The vision was evolved by a small group of out-of-town consultants, most in Kendal for the first time. Their fee, rumoured to be £50,000, was paid by local big business owners and not from the public purse. So, firstly, a big thank you to the sponsors for their altruism and to the consultants for their work.

Secondly, what was it all about? The presumption was that, in the vision, the reality of Kendal as it is could be rubbed out and the wishes and desires of the Kendalian respondents, adults and children equally, could be fulfilled; what would an ideal Kendal be like? All constraints of cost, planning and disruption and displacement of people were put aside to derive the ideal.

From this emerged themes important to respondents and which may have value when transposed into the reality of moving Kendal forward. Several strong themes were almost universally acclaimed; the parking "omnishambles" and the need for an eco-friendly public transport alternative; the waste mileage engendered by the one-way system and the need for a radical re-think, and easier and safer walking and cycling routes; and a more vibrant "scene" in the town centre re shopping, nightlife etc.

Harder to grasp for me, and I guess for many others present, was the value of the proposed "ideal plans" for key areas of the town; the "station quarter", the "canal quarter", Waterside and the Westmorland Shopping Centre. These areas exist as they are, like it or not, and in the cases of Waterside and the shopping centre they were the result of planning processes of yesteryear not dissimilar to this "visioning"!

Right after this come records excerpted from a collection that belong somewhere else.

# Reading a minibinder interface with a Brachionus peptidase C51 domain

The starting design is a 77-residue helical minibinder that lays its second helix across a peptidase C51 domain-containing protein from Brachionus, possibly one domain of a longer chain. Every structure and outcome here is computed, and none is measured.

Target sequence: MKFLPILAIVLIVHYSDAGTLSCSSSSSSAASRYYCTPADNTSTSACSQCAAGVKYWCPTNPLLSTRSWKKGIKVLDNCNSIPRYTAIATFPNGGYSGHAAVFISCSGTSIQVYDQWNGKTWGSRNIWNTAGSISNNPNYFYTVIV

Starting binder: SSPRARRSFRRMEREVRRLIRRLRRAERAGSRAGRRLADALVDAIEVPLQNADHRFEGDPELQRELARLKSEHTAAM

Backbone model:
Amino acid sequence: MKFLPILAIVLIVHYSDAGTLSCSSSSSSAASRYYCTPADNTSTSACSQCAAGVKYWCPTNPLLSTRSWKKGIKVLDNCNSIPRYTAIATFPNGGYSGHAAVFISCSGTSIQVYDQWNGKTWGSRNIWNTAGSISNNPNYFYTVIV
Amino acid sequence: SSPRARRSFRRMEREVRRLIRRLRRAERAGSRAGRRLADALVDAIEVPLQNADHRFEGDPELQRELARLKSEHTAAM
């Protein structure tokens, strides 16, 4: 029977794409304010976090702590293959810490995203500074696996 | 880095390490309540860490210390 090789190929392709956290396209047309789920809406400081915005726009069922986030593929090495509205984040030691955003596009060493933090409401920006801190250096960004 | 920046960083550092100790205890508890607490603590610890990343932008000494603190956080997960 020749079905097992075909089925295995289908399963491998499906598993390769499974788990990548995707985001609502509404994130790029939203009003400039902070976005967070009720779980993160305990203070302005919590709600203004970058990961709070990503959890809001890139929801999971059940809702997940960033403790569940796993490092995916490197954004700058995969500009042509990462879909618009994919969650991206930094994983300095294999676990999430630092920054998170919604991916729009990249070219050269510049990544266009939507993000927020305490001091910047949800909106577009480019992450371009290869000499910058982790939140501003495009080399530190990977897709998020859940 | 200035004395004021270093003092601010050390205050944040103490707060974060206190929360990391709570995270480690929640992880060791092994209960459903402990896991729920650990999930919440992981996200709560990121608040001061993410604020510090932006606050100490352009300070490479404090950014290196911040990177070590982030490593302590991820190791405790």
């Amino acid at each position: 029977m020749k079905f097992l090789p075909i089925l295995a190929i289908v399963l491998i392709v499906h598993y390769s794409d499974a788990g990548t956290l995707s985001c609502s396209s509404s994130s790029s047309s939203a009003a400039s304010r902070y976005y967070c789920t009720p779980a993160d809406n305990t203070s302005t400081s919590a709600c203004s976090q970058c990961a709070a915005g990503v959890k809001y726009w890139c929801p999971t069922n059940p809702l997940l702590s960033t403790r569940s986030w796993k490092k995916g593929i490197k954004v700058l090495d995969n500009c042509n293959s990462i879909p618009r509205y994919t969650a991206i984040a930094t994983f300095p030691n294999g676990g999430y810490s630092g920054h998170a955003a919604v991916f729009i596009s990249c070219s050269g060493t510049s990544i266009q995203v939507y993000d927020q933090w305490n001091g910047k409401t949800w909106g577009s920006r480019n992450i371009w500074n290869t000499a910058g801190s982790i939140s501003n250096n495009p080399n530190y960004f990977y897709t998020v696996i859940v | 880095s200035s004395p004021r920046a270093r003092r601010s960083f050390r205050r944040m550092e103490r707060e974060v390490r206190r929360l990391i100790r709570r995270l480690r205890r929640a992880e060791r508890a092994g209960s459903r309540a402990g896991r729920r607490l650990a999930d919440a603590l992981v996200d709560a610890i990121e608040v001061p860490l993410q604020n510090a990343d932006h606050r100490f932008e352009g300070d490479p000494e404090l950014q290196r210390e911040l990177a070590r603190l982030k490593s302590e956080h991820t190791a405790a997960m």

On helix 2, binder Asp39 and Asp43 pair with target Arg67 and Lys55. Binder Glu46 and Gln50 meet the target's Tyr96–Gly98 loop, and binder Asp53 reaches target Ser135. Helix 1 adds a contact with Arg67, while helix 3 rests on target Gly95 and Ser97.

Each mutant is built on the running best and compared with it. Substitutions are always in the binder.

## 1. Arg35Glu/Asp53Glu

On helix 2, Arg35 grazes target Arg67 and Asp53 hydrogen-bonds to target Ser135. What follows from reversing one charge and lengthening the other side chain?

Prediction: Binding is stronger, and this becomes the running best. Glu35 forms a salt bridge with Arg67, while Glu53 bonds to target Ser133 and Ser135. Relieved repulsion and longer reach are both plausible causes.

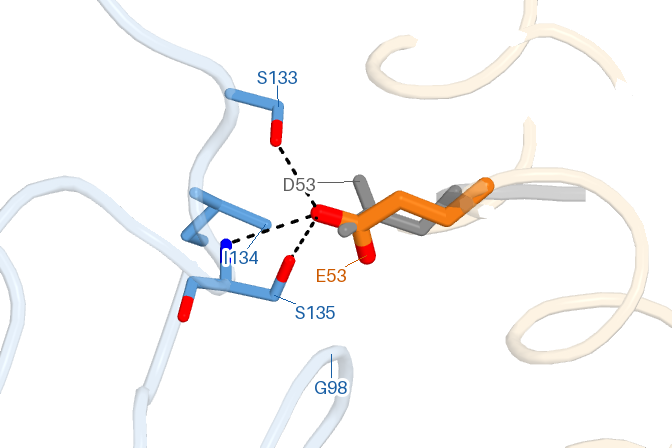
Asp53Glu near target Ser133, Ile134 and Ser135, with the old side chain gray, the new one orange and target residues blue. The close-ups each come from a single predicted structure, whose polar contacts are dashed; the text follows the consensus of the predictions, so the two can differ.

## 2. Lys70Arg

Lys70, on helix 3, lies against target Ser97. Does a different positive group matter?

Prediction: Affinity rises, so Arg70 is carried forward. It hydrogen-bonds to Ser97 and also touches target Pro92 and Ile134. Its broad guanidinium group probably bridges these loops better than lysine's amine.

In the case of the "canal quarter" most of us will have lived through the "visioning" of about ten years ago based on the Tesco/Premier Inn/canal reopening/posh flats plan of that time which "came to nowt".. The one area of the vision which intrigued me was the "station quarter". That might just be a runner.

Finally, hardly one word was said about the fantastic opportunity the £72 million flood prevention scheme affords Kendal and surroundings to achieve so much of what most respondents were asking for and, most importantly, to give protection to more than a thousand families, to key businesses and to our valuable infrastructure. Greening of the riverside from Sandy Bottoms right through the town, with new public spaces, new facilities, through routes for cycling and walking, protected recreation areas alongside the water, more than 3,000 more trees and many more benefits.

This is real, costed and happening development that will re-vision and better protect Kendal for the benefit of generations to come as our climate evolves. It was a pity to see the consultants trotting out tired, discredited theories such as digging down the riverbed so the floods fit under the bridges and/or planting a million trees upstream which will magically "drink the floods".

In summary, an exciting presentation of a worthwhile exercise that has cost us, the taxpayer, nowt.

But if it were a pint of ale, I would be asking the barman to blow off some of the froth and top it up with a bit more substance when the full report is produced before Christmas.